Stored dataset items

════════

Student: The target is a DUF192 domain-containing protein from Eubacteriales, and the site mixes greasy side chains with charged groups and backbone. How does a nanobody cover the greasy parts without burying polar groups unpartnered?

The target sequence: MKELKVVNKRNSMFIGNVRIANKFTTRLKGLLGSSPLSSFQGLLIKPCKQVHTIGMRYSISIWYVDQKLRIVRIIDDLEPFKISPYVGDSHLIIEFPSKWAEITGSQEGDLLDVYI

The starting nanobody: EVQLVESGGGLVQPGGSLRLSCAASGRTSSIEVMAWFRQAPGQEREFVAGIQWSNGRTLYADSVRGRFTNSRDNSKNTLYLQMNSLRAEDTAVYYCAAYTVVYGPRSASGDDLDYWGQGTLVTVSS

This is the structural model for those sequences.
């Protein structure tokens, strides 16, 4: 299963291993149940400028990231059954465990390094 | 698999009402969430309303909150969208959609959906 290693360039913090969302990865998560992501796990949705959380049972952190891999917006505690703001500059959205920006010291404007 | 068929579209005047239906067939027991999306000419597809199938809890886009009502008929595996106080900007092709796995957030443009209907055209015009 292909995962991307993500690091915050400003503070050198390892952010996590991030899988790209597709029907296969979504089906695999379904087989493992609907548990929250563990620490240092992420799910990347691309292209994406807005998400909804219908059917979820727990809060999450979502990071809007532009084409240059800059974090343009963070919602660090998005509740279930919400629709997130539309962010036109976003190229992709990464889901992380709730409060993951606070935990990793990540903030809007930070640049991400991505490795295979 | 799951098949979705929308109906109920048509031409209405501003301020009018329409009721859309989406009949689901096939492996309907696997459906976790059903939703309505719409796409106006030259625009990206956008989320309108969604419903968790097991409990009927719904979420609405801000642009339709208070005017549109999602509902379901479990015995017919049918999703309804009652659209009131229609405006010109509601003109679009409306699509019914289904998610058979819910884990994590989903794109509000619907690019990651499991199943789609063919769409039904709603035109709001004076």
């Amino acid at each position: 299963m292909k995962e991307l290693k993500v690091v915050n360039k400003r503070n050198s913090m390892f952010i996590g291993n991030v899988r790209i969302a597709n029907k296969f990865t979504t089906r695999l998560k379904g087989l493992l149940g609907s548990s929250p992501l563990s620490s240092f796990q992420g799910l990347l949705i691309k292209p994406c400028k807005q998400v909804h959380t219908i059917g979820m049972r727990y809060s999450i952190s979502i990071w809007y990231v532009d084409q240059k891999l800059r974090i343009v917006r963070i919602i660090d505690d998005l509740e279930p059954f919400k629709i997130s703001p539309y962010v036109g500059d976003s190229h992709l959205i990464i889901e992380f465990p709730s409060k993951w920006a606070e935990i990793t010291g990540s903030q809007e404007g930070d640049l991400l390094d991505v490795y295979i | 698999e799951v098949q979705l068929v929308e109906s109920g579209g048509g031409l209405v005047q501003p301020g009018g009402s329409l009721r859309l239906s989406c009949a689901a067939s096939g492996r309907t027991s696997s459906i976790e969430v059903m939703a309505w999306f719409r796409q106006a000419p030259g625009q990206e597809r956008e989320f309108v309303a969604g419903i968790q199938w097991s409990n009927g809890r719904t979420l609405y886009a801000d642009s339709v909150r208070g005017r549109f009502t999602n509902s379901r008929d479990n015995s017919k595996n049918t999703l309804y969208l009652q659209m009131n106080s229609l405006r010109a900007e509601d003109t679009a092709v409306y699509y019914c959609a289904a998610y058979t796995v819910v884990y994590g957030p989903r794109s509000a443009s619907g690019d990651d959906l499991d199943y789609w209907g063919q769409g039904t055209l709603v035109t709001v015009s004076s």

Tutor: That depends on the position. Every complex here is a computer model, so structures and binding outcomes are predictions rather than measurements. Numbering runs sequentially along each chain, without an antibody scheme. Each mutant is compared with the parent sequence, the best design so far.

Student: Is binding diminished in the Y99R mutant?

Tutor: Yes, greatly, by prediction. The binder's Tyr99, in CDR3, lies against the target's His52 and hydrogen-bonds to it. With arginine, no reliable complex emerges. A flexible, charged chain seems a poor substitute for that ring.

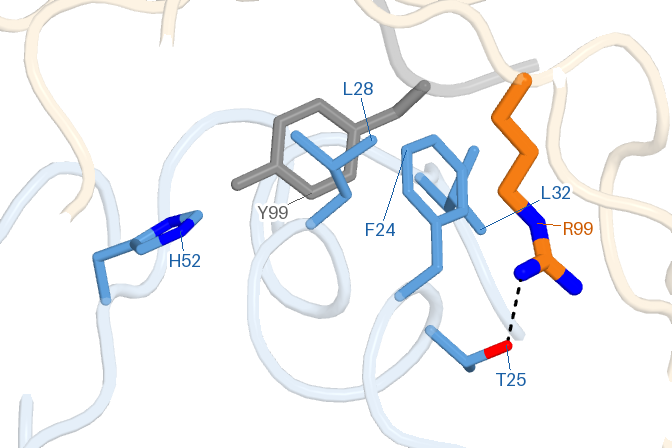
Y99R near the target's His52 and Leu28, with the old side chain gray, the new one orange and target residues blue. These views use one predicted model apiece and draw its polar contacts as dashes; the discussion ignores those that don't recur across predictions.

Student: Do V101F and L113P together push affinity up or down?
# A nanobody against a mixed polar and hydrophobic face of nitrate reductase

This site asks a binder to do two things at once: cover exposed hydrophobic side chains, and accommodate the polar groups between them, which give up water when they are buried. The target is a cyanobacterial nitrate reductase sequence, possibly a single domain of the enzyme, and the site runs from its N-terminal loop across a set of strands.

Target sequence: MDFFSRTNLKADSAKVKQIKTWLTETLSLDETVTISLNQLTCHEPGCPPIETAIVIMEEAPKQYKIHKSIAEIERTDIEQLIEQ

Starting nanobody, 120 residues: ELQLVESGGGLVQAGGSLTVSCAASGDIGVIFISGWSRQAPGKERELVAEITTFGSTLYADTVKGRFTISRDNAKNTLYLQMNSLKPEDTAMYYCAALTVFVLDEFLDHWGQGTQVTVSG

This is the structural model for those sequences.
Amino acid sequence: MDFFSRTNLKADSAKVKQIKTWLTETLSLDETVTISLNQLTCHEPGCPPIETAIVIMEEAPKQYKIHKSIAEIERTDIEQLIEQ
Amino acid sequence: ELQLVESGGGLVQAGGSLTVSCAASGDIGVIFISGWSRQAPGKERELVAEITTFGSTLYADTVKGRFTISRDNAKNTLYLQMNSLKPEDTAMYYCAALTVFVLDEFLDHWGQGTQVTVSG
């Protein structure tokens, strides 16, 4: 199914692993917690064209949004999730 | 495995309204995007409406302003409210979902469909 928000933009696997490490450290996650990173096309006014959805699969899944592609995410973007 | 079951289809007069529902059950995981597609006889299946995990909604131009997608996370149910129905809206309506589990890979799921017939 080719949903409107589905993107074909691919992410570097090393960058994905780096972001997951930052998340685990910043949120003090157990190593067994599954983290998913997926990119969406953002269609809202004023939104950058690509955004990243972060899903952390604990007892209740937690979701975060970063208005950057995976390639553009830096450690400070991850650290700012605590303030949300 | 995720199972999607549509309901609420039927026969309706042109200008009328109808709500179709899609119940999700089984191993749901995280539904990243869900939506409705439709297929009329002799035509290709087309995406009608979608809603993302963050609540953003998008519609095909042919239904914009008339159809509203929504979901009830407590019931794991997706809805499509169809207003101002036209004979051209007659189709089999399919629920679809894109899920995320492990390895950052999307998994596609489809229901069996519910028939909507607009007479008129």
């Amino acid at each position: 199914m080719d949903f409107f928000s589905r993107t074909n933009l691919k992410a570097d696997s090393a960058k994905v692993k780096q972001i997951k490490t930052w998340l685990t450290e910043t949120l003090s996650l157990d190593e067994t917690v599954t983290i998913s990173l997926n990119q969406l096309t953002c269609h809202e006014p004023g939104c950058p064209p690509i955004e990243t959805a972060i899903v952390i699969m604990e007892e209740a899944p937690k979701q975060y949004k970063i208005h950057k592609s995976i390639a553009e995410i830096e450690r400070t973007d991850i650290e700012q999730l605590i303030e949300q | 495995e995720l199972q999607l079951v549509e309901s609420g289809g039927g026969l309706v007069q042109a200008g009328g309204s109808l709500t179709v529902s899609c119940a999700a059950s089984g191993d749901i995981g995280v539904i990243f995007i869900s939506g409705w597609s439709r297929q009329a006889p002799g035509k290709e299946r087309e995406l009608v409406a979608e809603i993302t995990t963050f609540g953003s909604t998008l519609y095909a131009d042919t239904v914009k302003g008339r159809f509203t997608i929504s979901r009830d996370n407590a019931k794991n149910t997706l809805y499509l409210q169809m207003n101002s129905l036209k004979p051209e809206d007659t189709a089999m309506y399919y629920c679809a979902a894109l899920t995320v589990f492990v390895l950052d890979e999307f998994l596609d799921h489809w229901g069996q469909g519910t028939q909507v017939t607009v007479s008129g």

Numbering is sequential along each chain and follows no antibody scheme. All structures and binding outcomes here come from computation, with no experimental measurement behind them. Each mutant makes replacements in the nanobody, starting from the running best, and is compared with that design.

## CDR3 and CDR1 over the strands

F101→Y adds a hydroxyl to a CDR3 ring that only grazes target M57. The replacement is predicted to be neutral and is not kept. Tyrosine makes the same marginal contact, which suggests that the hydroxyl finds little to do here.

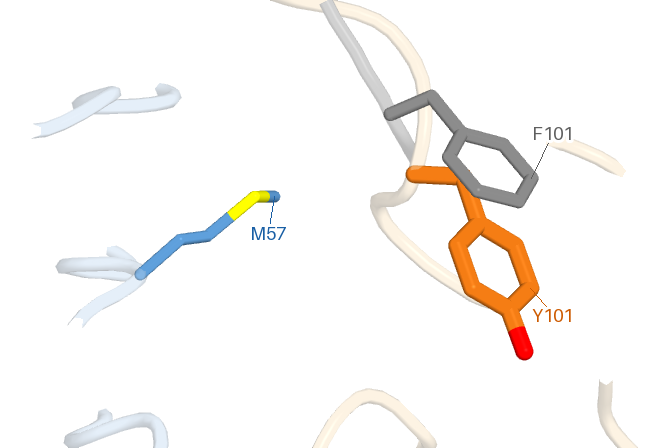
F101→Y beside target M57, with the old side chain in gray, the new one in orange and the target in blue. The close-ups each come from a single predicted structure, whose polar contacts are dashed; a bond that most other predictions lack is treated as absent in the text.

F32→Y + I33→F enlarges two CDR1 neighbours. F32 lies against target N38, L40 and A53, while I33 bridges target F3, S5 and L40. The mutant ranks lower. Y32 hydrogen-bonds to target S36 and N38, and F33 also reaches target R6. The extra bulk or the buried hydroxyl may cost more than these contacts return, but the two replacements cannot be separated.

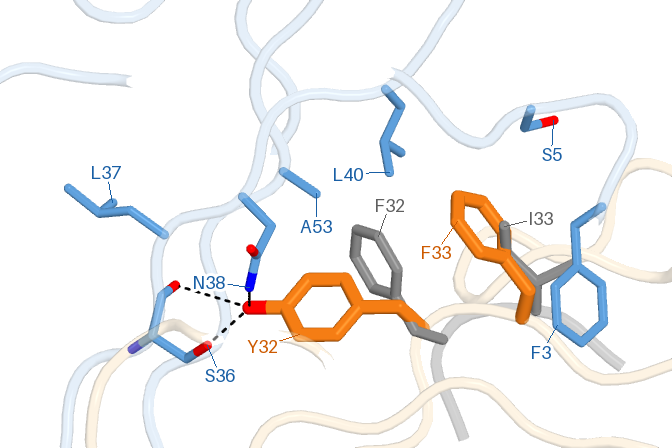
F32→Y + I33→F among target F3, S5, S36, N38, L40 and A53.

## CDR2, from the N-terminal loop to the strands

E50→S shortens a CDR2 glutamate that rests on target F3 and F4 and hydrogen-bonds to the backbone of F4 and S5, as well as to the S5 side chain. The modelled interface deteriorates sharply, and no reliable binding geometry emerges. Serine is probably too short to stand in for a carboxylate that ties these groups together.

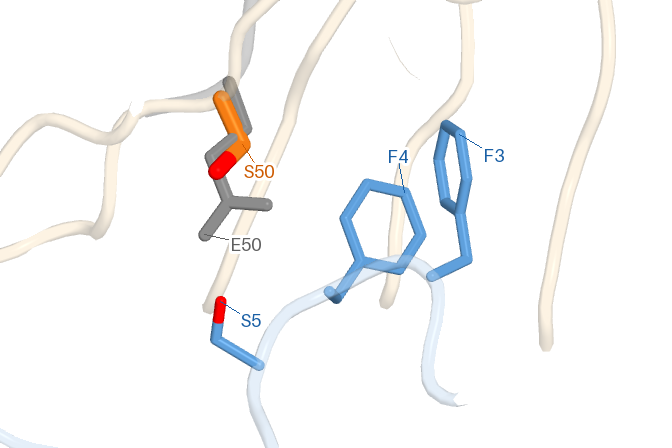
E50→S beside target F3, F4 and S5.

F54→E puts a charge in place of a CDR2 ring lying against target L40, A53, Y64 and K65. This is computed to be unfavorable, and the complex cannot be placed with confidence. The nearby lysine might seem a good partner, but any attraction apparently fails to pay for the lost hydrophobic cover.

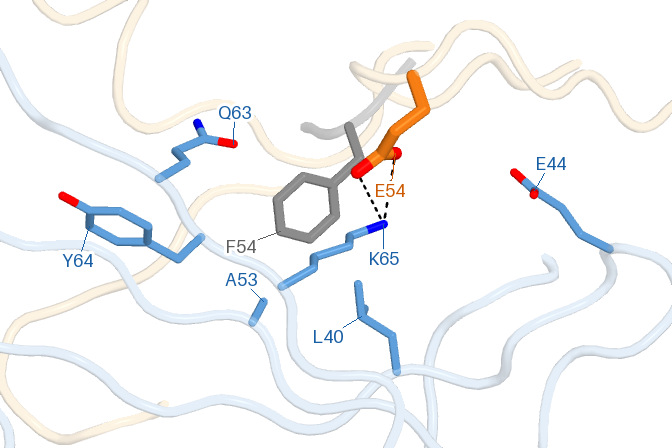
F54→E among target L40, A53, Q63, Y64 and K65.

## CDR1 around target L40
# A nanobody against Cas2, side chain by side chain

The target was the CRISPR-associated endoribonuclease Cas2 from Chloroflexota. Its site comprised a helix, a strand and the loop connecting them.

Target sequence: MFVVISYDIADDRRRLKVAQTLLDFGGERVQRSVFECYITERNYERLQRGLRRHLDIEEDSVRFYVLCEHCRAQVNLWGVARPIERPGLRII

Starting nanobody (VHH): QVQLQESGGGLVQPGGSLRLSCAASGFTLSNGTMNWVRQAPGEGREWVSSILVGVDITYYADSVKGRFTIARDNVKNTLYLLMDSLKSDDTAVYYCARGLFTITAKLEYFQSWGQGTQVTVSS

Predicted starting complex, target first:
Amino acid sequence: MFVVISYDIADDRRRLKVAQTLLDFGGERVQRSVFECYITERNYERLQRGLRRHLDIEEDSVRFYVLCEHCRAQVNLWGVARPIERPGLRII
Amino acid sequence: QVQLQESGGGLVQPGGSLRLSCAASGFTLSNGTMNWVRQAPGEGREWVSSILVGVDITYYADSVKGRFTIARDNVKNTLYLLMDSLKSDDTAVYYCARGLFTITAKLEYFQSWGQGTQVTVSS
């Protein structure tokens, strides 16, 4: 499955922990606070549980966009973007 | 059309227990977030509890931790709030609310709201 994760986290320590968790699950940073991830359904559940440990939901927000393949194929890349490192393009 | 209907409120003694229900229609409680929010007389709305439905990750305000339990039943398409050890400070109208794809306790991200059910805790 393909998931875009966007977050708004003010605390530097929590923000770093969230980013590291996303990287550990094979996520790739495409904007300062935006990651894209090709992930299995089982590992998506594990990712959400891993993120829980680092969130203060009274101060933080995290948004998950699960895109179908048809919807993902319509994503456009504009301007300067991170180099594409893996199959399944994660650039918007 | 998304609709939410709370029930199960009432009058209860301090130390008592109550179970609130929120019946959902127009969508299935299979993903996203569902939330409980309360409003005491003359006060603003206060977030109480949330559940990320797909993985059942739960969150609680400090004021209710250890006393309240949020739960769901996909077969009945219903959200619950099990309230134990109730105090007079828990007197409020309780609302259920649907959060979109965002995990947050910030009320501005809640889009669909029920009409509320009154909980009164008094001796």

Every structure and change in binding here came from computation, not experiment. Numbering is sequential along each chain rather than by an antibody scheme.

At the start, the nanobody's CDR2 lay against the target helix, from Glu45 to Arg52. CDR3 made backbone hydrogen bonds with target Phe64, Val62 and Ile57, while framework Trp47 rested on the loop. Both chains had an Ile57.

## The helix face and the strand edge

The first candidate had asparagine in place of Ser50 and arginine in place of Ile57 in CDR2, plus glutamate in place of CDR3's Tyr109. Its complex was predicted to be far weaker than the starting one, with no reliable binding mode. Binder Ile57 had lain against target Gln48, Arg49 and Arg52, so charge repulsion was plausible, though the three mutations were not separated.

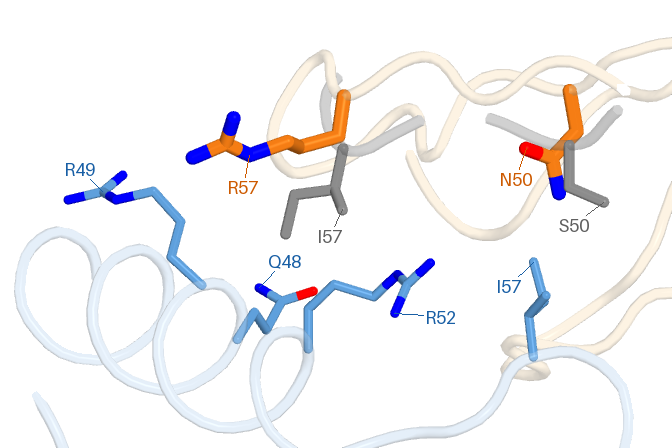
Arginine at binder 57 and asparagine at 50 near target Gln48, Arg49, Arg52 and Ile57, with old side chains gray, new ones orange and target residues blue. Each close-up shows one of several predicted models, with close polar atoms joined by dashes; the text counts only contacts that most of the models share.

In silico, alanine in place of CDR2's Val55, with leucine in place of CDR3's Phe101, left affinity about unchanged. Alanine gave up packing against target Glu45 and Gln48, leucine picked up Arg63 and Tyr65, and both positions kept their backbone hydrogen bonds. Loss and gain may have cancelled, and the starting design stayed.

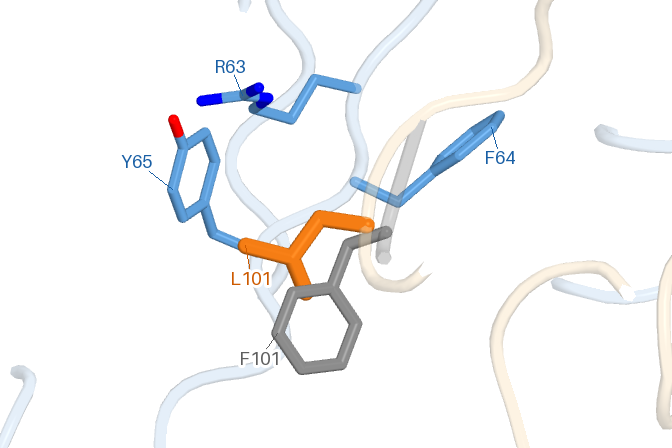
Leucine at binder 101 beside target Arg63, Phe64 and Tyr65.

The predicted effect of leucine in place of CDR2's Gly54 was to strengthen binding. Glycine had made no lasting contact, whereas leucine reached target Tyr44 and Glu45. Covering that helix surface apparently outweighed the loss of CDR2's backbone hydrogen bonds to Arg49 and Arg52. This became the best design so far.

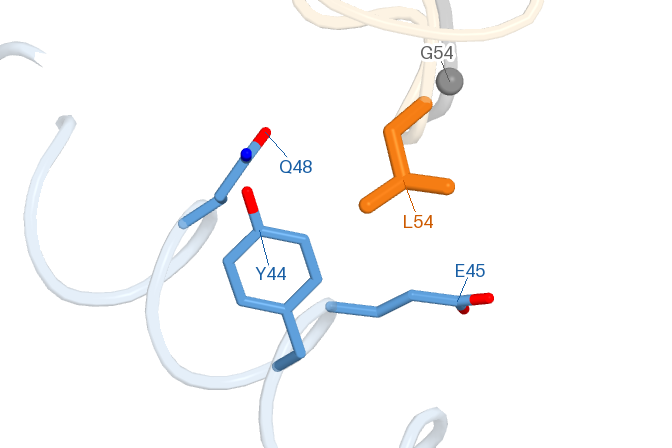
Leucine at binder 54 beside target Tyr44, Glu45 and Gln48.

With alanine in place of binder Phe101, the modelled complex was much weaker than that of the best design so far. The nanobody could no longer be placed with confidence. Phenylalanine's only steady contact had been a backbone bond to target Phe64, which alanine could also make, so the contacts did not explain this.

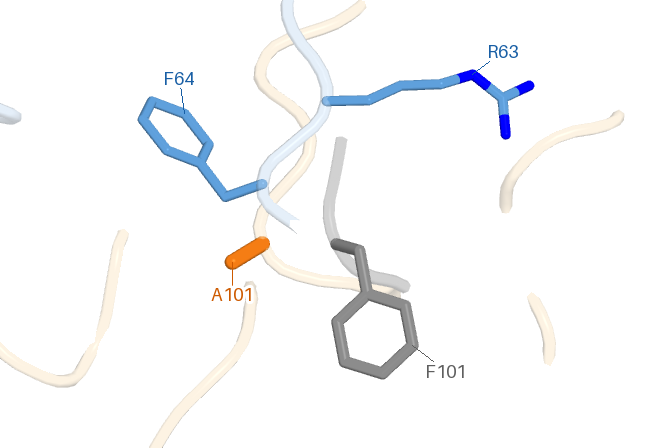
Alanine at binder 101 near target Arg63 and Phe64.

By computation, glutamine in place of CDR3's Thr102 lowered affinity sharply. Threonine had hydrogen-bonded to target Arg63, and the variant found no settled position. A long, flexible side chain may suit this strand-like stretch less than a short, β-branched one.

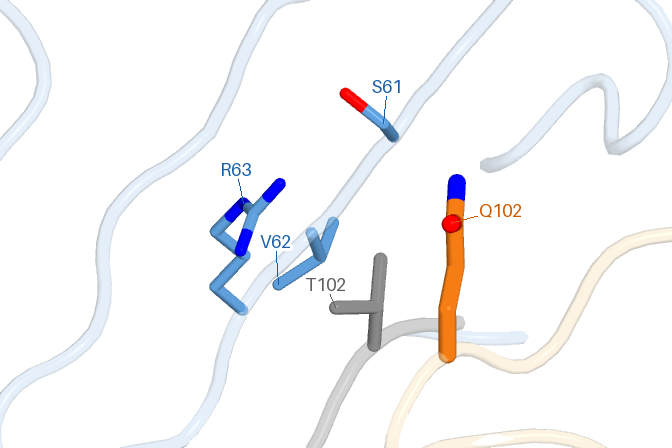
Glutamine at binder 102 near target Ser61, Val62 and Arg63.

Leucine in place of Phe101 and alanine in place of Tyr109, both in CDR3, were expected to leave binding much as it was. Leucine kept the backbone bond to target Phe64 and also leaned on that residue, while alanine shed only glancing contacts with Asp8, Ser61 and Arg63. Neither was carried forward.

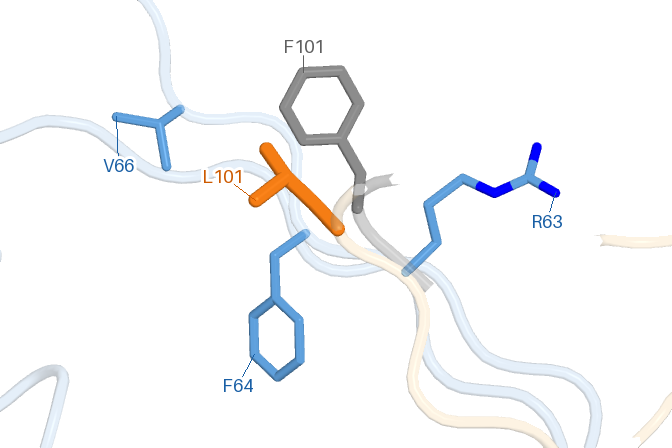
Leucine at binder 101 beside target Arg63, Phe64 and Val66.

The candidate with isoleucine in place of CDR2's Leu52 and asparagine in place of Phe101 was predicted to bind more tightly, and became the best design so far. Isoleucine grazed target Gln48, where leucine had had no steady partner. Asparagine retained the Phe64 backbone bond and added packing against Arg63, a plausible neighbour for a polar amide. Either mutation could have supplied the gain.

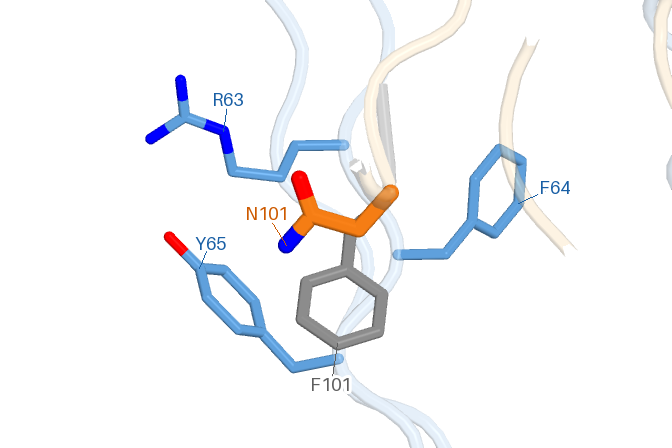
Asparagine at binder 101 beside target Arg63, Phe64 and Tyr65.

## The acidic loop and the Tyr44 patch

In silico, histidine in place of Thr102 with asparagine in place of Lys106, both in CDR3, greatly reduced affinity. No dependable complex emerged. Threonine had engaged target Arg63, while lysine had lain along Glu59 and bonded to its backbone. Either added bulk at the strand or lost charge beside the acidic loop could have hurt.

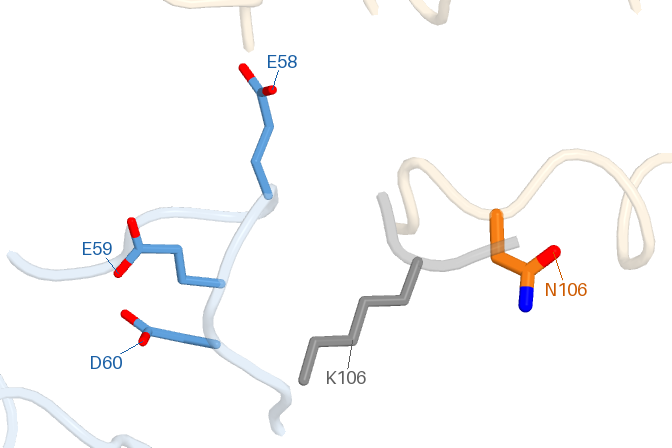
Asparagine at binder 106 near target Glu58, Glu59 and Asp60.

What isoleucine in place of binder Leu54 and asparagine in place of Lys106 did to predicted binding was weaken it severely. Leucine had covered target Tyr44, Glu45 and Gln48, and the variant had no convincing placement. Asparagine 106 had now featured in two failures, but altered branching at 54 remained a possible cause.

════════

» TRY IT
Collect the lines of the data that carry the word "ELQLVESGGGLVQAGGSLTVSCAASGDIGVIFISGWSRQAPGKERELVAEITTFGSTLYADTVKGRFTISRDNAKNTLYLQMNSLKPEDTAMYYCAALTVFVLDEFLDHWGQGTQVTVSG".

» RESPONSE TO THE EXERCISE
Starting nanobody, 120 residues: ELQLVESGGGLVQAGGSLTVSCAASGDIGVIFISGWSRQAPGKERELVAEITTFGSTLYADTVKGRFTISRDNAKNTLYLQMNSLKPEDTAMYYCAALTVFVLDEFLDHWGQGTQVTVSG
Amino acid sequence: ELQLVESGGGLVQAGGSLTVSCAASGDIGVIFISGWSRQAPGKERELVAEITTFGSTLYADTVKGRFTISRDNAKNTLYLQMNSLKPEDTAMYYCAALTVFVLDEFLDHWGQGTQVTVSG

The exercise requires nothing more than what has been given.